I have now, purely in the interests of research, of course, tried the wine in question. It's called "La Patrie" Cahors, 2009, and it is, without in any way trying to sound smug or told you so, exactly as I predicted.
ReplyDeleteIt's a perfectly good, basic country wine from SW France, reasonably full bodied and full flavoured, but unremarkable. At two for a tenner it represents good value, but nothing like the bargain the claimed "full" price would suggest. If it's full price were £6, I'd think it pretty good and it might get on to my regular shopping list, although not very close to the top of that list. If it were £7 I'd think it was OK, and not feel in any way ripped off, but probably not bother buying it again, at least not until next time it was on special offer. If I'd paid £11.99, I'd be feeling distinctly ripped off, it simply doesn't have the complexity, richness or depth to justify anything remotely like that price.
It's OK, it just ain't that interesting. Perfectly good cooking wine* at a fiver a bottle.
*Bearing in mind that for me the term "cooking wine" is not as dismissive or derisive as it may be for some. You add wine to food to enhance the flavour, so obviously you wouldn't want to cook with wine that didn't taste good enough to drink. A good cooking wine is simply something cheap enough to not worry about how much you need to pour into the cooking pot, but good enough for you to be quite happy to drink while you're doing it.
I was in Sainsburys again yesterday and I see that the offer on La Patrie has now changed from 2 for £10, to a single bottle "half price" deal - reduced from £11.99 to £5.99. Which, as I said in my earlier comment, would be a fair, and good value, price for it - if they weren't still pretending that it's "real" value was twice that.
ReplyDeleteIncidentally, if this article - or the offer itself - has piqued an interest supermarkets and their pricing policies (as it has, for instance for the good people on the Canal World chat forum, of all places:
http://www.canalworld.net/forums/index.php?showtopic=43304&pid=796215&st=0&)

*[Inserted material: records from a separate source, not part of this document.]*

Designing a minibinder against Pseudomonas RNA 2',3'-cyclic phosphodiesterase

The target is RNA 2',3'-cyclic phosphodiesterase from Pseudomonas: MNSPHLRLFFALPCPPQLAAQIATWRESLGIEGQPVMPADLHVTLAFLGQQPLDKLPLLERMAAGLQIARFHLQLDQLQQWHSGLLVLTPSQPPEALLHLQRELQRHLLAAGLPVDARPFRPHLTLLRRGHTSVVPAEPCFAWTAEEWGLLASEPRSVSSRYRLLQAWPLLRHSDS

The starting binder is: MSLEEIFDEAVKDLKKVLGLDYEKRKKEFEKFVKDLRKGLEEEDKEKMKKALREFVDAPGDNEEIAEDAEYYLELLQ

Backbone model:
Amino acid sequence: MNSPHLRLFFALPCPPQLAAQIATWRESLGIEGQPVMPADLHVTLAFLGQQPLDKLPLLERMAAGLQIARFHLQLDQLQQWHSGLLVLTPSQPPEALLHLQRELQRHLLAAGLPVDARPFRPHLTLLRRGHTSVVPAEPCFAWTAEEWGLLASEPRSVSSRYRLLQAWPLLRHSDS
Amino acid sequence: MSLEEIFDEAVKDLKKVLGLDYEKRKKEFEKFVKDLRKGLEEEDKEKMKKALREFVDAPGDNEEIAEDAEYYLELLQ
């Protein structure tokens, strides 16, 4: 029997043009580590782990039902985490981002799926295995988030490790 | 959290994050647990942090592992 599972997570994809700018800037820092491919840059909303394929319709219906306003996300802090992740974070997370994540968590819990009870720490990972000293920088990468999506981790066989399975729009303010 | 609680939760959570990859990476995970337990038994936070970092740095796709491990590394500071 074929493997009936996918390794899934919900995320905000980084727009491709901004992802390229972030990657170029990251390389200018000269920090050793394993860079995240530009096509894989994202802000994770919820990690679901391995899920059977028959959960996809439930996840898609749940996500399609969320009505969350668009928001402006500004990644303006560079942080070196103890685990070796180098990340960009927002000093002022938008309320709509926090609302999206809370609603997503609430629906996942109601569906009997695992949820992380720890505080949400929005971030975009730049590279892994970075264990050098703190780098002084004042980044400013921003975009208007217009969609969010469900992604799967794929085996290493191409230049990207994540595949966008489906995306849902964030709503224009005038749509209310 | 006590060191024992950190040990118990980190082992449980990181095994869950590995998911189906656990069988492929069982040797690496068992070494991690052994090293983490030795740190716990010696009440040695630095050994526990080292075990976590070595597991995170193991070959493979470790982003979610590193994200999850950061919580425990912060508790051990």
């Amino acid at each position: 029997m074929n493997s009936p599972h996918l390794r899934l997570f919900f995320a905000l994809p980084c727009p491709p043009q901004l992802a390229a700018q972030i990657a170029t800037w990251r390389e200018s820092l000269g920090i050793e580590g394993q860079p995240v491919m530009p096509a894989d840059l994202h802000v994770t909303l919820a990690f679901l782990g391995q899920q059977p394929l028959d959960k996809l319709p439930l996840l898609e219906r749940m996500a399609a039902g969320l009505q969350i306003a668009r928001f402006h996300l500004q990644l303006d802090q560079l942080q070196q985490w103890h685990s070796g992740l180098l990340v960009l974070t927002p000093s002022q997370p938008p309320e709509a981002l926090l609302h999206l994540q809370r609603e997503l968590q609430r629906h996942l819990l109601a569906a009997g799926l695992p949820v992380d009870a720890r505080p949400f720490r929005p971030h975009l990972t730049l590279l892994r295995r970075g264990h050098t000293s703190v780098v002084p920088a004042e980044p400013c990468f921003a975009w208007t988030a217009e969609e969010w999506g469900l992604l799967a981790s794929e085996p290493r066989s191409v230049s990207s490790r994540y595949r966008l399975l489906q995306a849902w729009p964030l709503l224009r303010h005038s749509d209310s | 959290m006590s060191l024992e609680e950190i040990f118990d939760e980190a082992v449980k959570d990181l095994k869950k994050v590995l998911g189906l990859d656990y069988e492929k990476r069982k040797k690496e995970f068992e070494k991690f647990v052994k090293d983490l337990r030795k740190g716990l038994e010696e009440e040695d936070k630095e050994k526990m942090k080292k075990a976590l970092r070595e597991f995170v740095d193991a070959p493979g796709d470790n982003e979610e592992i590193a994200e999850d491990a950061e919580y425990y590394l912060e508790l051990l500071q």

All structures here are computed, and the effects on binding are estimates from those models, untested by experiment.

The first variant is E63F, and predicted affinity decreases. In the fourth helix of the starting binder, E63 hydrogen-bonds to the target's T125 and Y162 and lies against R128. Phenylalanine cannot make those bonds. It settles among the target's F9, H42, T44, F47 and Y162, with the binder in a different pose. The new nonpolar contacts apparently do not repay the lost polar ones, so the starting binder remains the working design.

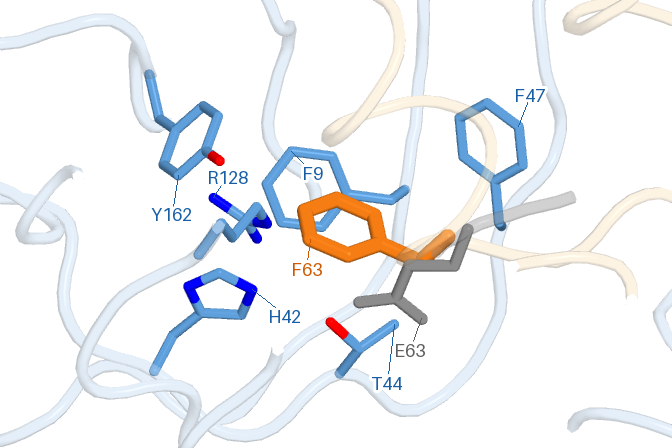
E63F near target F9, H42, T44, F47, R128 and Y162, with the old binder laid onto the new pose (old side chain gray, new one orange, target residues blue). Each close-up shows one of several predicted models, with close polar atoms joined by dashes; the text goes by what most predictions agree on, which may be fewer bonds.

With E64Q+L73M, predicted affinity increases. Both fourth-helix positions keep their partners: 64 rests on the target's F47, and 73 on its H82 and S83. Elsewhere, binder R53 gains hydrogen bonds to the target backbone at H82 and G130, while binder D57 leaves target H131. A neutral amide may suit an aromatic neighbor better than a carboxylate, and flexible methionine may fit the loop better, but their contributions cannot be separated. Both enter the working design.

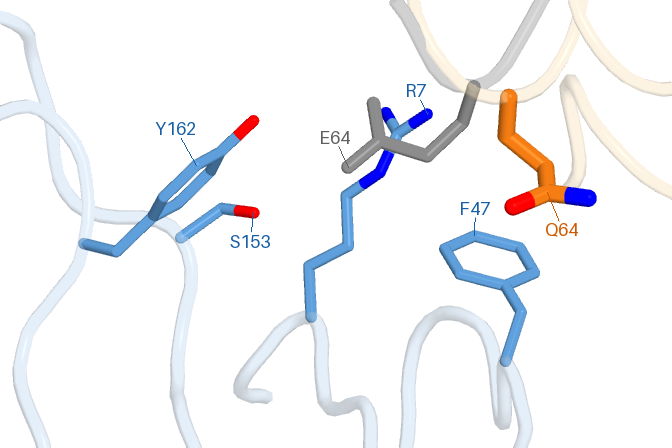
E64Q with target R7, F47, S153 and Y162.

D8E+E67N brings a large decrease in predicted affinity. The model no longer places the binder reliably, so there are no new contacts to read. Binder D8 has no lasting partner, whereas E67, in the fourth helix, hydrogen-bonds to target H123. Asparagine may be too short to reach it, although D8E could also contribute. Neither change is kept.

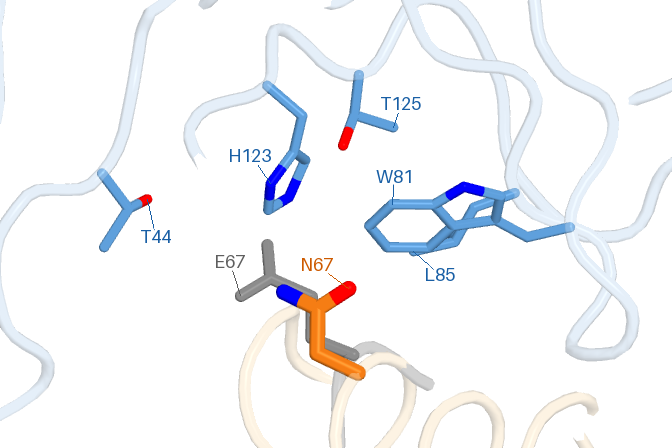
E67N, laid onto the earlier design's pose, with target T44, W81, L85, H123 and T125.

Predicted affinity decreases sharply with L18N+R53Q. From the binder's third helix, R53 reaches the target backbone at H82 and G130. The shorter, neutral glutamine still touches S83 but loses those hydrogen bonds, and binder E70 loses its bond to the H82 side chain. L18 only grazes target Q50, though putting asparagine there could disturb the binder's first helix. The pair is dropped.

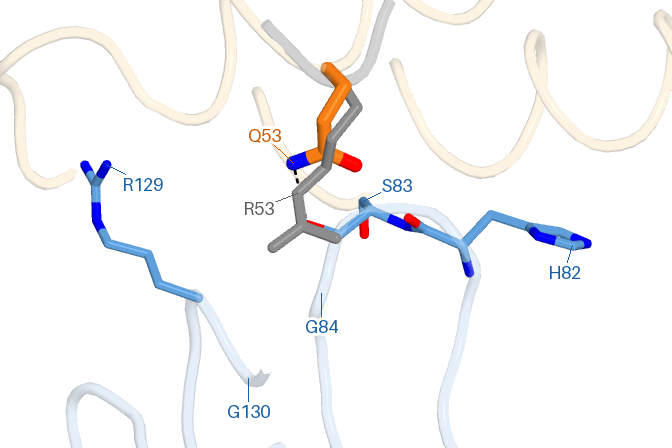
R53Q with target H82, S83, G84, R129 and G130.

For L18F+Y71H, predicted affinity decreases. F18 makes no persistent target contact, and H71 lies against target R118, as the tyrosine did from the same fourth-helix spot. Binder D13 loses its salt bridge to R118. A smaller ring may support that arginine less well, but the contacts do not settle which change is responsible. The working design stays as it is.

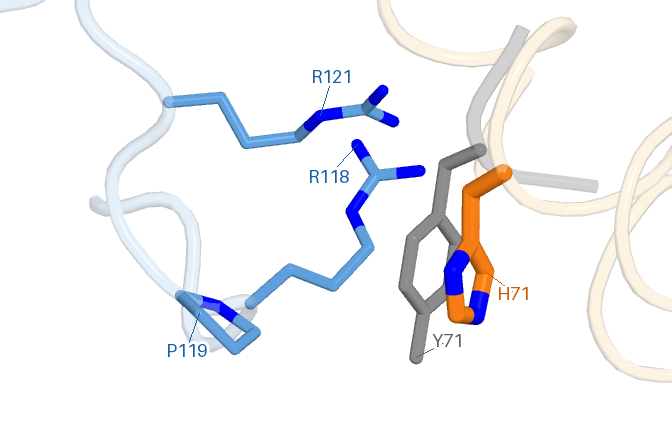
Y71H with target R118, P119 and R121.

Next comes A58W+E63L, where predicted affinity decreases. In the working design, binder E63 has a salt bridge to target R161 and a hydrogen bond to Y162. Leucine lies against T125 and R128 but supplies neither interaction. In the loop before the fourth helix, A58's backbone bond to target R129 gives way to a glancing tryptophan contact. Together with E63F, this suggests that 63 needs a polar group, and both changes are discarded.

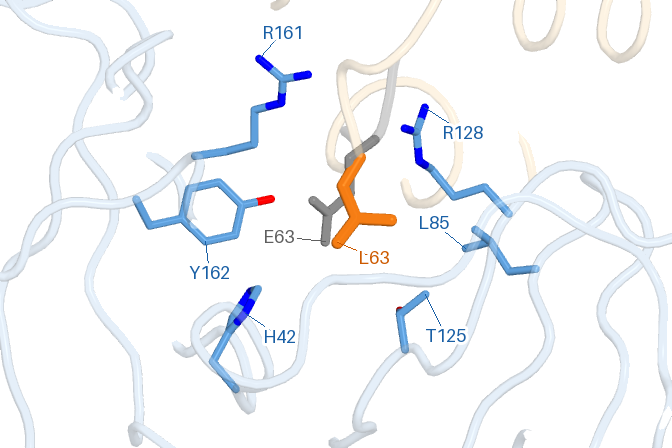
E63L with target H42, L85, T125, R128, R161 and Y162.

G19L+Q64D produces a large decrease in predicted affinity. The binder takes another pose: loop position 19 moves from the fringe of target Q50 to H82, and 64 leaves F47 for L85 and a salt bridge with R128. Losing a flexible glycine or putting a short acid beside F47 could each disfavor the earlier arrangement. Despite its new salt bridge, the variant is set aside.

then here's an interesting piece from the LRB by the thoroughly estimable John Lanchester.
http://www.lrb.co.uk/v28/n12/john-lanchester/the-price-of-pickles
Not that I'm suggesting that a single questionable wine deal puts Sainsburys quite in the Walmart league...
Just drinking one now - £6 'half price' at Dalston Sainsbury's. I've been to the region and have fond memories of Cahors, and this is a fairly good example, and well worth £6. I'd say I wouldn't feel robbed at £7.50 but would at £12...
ReplyDeleteIt was the only bottle left and one of the better half price deals. There are some real shockers, particularly at Tesco.